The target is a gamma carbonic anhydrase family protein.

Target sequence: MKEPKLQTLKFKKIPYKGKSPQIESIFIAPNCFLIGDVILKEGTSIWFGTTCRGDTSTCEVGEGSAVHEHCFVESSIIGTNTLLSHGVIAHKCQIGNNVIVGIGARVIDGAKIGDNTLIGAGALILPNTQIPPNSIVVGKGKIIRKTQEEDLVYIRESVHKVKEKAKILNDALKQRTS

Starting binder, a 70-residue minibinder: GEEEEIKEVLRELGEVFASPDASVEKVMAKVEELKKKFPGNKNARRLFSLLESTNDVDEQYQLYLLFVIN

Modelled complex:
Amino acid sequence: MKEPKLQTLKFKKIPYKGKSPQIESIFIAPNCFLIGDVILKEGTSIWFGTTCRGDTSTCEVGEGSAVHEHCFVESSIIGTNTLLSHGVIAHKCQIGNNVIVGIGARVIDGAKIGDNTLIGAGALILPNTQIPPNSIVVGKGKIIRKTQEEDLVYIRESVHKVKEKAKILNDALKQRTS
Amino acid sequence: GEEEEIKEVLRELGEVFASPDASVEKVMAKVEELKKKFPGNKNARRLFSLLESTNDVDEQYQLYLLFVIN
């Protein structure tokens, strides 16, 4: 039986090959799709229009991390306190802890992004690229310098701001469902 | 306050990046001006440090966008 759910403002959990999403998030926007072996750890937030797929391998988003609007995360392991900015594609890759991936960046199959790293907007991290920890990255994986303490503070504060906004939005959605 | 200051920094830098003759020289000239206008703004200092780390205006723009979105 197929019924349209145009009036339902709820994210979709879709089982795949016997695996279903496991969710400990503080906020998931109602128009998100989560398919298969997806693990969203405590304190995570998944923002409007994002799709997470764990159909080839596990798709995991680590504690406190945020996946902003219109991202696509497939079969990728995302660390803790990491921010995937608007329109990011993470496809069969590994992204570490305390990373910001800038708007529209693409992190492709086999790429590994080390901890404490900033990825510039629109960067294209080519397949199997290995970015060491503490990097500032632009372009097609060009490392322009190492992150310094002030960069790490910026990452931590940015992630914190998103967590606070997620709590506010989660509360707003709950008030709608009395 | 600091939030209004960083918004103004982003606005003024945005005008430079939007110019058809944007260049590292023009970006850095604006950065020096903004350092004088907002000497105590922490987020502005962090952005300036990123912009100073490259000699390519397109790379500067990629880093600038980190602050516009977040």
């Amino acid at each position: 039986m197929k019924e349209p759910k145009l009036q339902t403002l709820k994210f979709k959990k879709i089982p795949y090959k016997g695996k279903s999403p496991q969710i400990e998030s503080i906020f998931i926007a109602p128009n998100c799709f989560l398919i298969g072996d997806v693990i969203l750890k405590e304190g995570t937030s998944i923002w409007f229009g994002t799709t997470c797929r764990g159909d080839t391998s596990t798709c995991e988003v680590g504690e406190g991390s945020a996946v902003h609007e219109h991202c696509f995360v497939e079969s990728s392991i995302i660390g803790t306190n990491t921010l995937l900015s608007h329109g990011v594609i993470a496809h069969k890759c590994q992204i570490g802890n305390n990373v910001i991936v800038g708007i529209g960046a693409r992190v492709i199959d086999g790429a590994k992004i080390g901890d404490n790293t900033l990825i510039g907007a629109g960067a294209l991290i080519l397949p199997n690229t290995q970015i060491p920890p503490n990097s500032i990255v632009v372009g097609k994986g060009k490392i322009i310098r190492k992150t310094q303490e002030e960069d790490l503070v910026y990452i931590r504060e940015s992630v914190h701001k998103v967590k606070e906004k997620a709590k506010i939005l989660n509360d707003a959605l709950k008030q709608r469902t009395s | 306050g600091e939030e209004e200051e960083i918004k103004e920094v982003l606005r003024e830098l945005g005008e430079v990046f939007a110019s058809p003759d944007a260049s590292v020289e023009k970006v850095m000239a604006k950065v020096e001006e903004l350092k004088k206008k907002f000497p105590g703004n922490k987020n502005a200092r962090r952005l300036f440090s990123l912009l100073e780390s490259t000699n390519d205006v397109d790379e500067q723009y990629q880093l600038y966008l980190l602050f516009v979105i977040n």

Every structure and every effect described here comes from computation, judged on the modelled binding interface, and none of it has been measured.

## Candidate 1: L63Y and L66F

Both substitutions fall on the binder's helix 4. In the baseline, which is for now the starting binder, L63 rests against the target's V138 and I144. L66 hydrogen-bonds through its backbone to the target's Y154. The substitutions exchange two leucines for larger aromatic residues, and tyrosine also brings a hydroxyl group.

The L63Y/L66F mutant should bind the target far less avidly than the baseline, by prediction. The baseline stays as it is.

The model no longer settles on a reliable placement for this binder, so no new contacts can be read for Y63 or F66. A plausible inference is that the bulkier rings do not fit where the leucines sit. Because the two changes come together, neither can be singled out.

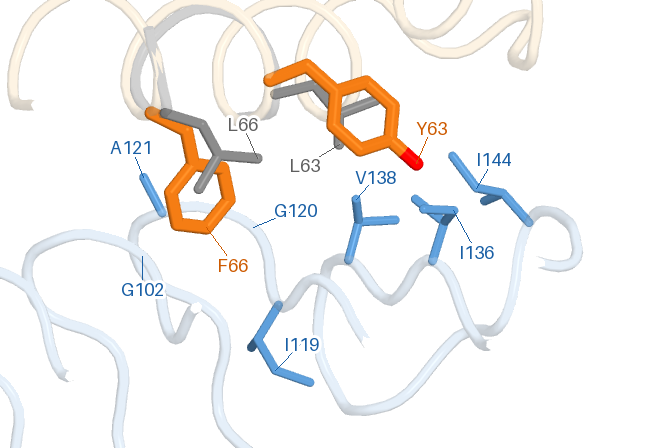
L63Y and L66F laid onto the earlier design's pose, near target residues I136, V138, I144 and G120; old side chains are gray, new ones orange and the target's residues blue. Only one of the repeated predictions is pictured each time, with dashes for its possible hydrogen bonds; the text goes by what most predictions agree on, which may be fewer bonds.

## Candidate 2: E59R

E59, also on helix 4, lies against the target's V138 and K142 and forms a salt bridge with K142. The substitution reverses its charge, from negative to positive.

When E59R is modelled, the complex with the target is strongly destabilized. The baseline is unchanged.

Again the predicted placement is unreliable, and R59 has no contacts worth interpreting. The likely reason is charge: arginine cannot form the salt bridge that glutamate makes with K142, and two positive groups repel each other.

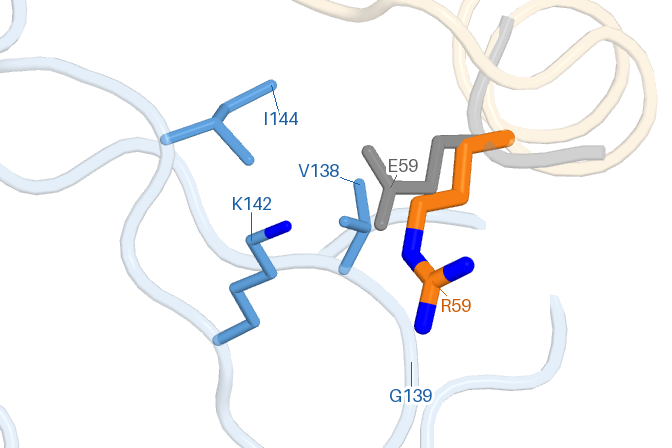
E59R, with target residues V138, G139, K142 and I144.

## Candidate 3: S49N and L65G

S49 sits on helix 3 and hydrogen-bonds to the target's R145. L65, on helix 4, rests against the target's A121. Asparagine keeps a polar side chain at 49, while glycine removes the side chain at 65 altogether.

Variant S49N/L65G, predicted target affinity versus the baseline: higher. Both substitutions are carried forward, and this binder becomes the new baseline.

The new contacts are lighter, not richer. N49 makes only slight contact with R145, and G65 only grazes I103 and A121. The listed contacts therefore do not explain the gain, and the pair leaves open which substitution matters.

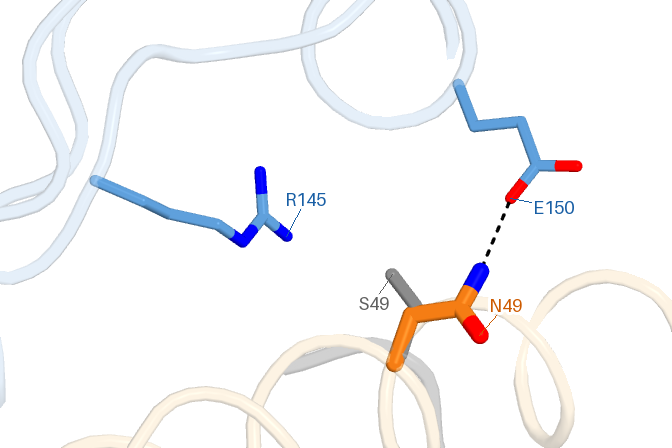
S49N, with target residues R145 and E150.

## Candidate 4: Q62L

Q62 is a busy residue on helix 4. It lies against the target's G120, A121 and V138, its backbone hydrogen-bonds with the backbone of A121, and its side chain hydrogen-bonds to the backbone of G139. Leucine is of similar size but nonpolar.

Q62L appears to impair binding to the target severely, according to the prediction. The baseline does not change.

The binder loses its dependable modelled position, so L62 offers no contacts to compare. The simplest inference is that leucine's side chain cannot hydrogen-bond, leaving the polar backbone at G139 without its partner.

_____

Each line of the data that holds "sequence" should be reported.

Target sequence: MKEPKLQTLKFKKIPYKGKSPQIESIFIAPNCFLIGDVILKEGTSIWFGTTCRGDTSTCEVGEGSAVHEHCFVESSIIGTNTLLSHGVIAHKCQIGNNVIVGIGARVIDGAKIGDNTLIGAGALILPNTQIPPNSIVVGKGKIIRKTQEEDLVYIRESVHKVKEKAKILNDALKQRTS
Amino acid sequence: MKEPKLQTLKFKKIPYKGKSPQIESIFIAPNCFLIGDVILKEGTSIWFGTTCRGDTSTCEVGEGSAVHEHCFVESSIIGTNTLLSHGVIAHKCQIGNNVIVGIGARVIDGAKIGDNTLIGAGALILPNTQIPPNSIVVGKGKIIRKTQEEDLVYIRESVHKVKEKAKILNDALKQRTS
Amino acid sequence: GEEEEIKEVLRELGEVFASPDASVEKVMAKVEELKKKFPGNKNARRLFSLLESTNDVDEQYQLYLLFVIN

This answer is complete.